Trieste, 16 Aprile 2024

Impianti, Lodi: "Stiamo lavorando". Salvati: "San Giovanni nel degrado"

26 Maggio 2023 Autore: Gabriele Lagonigro

Si è tenuta ieri la seduta del Consiglio comunale, che aveva in oggetto lo stato attuale e futuro della manutenzione degli impianti sportivi, su richiesta del consigliere del Pd Luca Salvati. Un incontro di assoluta urgenza, vista la situazione sempre più complessa delle palestre ed una stagione - la prossima - che rischia di aprirsi sotto i peggiori auspici.

“Dal 2016 ad oggi l'amministrazione comunale ha rinnovato 10 campi in erba sintetica più quello di Campanelle che stiamo ultimando e il Ferrini che il Comune si farà carico di rimettere a nuovo, mentre il progetto del campo di Borgo San Sergio basso (a nove) è in fase di approvazione dalla lega”, ha sottolineato l'assessore ai Lavori pubblici Elisa Lodi. Ma è il tema dello sport indoor quello che vive situazioni di enorme disagio. “Stiamo scontando il fatto che le società debbano utilizzare impianti che fanno parte di comprensori scolastici, fatto che molto spesso non permette di far entrare il pubblico perché la normativa non lo permette.

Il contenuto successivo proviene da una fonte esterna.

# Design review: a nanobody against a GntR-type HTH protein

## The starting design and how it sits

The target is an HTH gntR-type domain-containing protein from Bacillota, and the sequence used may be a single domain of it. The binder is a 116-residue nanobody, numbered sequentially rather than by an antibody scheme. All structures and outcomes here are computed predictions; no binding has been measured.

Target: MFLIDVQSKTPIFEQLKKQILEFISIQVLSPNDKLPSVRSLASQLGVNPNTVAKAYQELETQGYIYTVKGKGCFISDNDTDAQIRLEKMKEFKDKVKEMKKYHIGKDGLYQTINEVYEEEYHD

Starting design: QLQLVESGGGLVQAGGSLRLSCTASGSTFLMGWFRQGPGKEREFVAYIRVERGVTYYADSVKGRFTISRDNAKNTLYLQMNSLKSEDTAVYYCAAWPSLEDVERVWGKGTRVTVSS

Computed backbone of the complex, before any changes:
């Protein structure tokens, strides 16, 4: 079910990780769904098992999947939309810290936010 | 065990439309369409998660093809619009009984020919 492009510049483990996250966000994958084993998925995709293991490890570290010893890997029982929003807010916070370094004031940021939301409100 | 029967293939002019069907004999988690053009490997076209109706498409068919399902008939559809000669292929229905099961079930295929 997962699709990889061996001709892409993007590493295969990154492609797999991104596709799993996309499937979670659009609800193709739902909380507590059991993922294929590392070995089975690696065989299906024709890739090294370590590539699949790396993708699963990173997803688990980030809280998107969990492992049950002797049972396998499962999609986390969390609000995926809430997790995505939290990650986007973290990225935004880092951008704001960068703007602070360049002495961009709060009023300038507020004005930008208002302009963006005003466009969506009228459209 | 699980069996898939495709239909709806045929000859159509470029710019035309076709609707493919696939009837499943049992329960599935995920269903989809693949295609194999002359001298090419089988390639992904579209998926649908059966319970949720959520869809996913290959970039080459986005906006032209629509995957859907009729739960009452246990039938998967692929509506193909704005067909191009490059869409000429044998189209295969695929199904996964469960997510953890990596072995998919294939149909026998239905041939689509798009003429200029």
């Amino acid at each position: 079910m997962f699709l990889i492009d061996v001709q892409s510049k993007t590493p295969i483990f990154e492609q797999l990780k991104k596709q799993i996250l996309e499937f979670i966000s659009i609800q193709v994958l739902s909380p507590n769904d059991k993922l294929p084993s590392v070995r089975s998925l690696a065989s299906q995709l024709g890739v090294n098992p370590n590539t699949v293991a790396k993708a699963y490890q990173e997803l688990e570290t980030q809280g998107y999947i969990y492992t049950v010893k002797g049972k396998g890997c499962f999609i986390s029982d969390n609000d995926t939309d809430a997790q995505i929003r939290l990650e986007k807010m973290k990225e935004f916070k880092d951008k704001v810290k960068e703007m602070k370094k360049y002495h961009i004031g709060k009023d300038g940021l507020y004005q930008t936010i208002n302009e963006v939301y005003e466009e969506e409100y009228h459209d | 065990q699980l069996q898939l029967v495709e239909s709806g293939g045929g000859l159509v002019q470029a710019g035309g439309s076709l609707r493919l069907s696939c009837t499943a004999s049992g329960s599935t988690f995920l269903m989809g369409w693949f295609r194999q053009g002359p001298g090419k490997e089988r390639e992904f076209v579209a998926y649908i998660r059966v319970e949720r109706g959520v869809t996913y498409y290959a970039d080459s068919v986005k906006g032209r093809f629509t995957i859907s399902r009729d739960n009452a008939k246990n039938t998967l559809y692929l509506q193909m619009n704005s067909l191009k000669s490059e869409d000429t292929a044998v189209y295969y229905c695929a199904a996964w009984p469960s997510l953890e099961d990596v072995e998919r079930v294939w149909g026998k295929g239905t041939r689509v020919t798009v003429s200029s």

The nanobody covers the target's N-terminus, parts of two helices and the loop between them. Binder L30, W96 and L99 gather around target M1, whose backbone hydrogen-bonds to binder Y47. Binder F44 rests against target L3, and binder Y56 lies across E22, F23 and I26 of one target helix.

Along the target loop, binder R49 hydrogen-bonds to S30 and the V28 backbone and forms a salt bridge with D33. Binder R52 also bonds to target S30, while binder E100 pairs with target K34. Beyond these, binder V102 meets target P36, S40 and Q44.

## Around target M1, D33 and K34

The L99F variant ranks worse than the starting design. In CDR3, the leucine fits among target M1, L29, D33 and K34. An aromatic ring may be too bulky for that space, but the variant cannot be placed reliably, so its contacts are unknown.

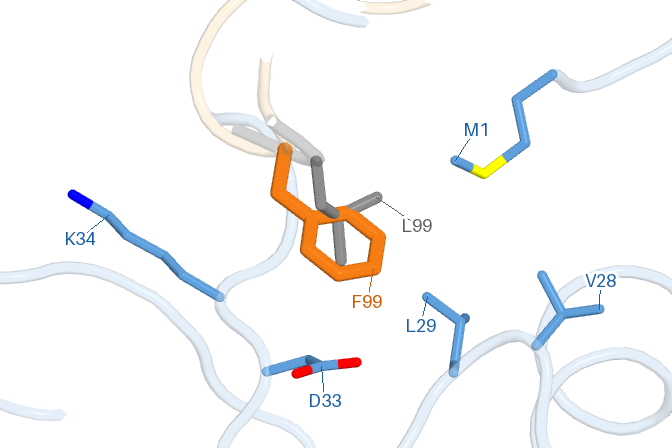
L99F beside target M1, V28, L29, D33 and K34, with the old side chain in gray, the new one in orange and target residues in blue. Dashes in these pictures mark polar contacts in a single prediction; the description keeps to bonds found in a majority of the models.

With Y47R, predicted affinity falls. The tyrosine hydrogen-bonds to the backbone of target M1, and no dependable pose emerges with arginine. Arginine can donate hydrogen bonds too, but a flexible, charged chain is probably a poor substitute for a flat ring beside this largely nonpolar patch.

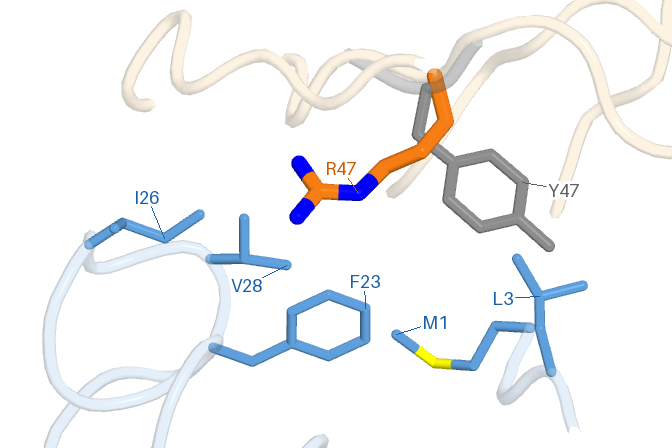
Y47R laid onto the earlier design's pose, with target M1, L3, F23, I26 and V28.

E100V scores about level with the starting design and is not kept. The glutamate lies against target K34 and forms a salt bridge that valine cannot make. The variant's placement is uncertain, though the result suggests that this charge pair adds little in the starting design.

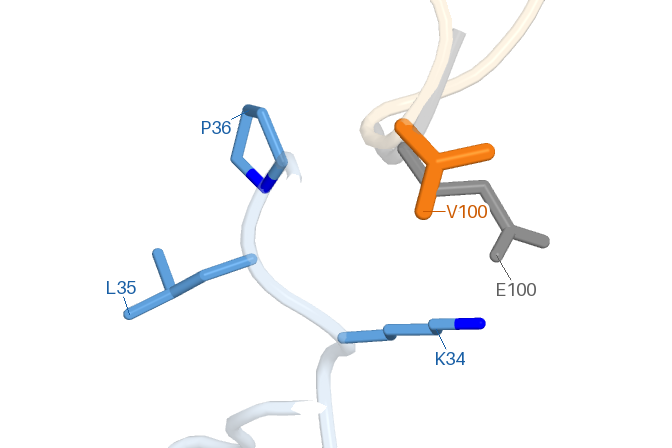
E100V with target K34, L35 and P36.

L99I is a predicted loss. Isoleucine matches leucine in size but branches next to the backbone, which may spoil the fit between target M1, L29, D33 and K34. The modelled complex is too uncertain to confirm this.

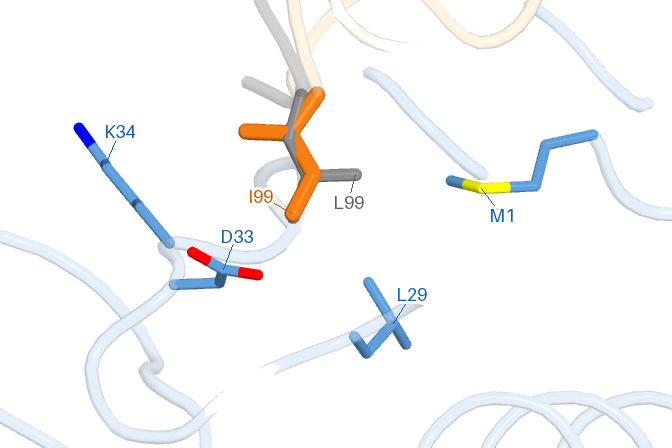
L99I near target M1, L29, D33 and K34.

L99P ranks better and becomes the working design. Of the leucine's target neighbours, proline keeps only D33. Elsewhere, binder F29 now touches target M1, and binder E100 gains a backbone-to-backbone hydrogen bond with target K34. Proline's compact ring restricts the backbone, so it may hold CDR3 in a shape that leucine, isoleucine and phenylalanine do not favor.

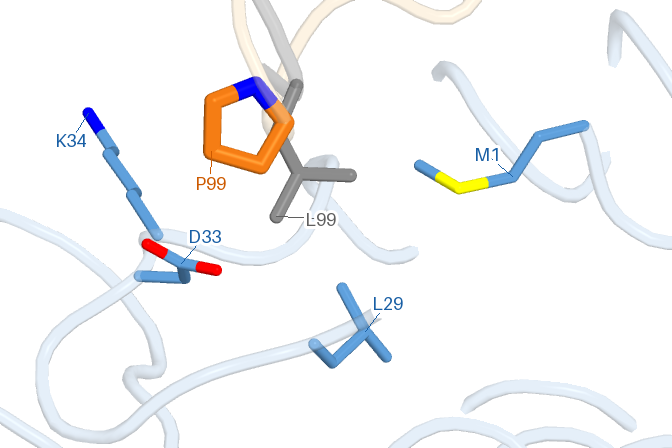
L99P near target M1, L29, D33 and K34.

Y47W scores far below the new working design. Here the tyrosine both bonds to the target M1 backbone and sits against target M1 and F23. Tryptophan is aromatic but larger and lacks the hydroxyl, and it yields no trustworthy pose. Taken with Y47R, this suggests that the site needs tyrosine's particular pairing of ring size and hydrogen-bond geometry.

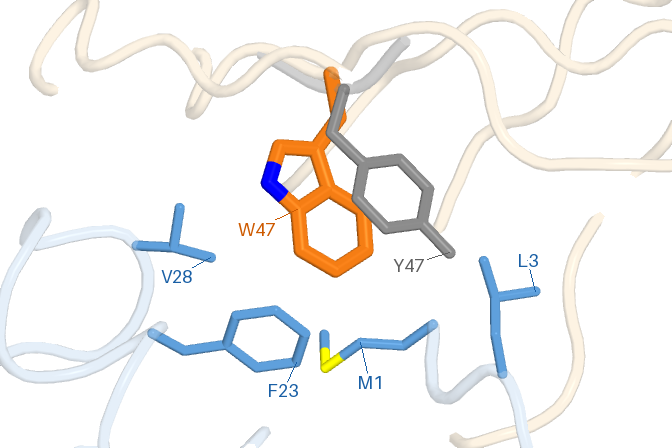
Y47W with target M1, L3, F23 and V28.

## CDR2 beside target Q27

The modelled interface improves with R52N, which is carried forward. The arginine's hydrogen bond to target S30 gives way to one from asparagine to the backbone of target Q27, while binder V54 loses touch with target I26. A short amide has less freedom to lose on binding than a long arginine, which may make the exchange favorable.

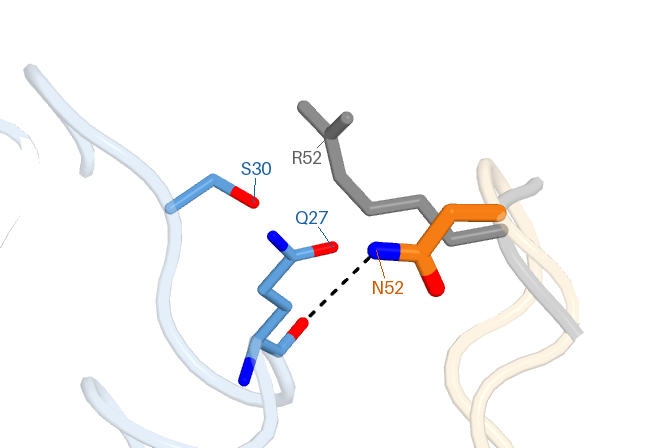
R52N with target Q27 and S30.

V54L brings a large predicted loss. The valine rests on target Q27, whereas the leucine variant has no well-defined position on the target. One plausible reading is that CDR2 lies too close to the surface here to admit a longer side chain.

Ma, a prescindere da questo, il totale dei finanziamenti certi per poter intervenire nella realizzazione di manutenzioni e nuove strutture è di 17 milioni di euro, 9 dei quali provenienti dal Pnrr”.

Nello specifico, ha proseguito Lodi, “sulla scuola Caprin c’è un finanziamento di oltre 6 milioni del Pnrr, i soldi sono arrivati in primavera e questo ci permetterà di andare in gara a breve. Nella De Tommasini di Opicina sono finiti i lavori di manutenzione, fra un paio di settimane saranno riutilizzabili gli spogliatoi e quindi potranno riprendere le attività anche le società”. Sulle due palestre dell'Oberdan (in carico all’Edr) il funzionario Fabio Cipriani ha spiegato come lo stesso ente ha in programma di effettuare i lavori che dureranno quattro mesi, portati avanti in maniera non parallela, in modo da creare il minor disagio possibile. “Nonostante ciò - ha aggiunto Cipriani - credo che per tutta la prossima stagione non si potrà fare affidamento su queste due strutture”.

Le opposizioni, però, non ci stanno. “Gli investimenti negli impianti sportivi non bastano - spiega Salvati - e bisogna accelerare le tempistiche. Trieste necessita anche in questo settore di un cambio di passo. Gli sport indoor hanno a lungo sofferto per la penuria di impianti, per la loro inadeguatezza e per la loro scarsa manutenzione, costringendo gli atleti ad allenarsi in palestre fatiscenti, in turni compressi e in orari notturni. Ce lo fanno capire anche gli interventi dei referenti delle federazioni”.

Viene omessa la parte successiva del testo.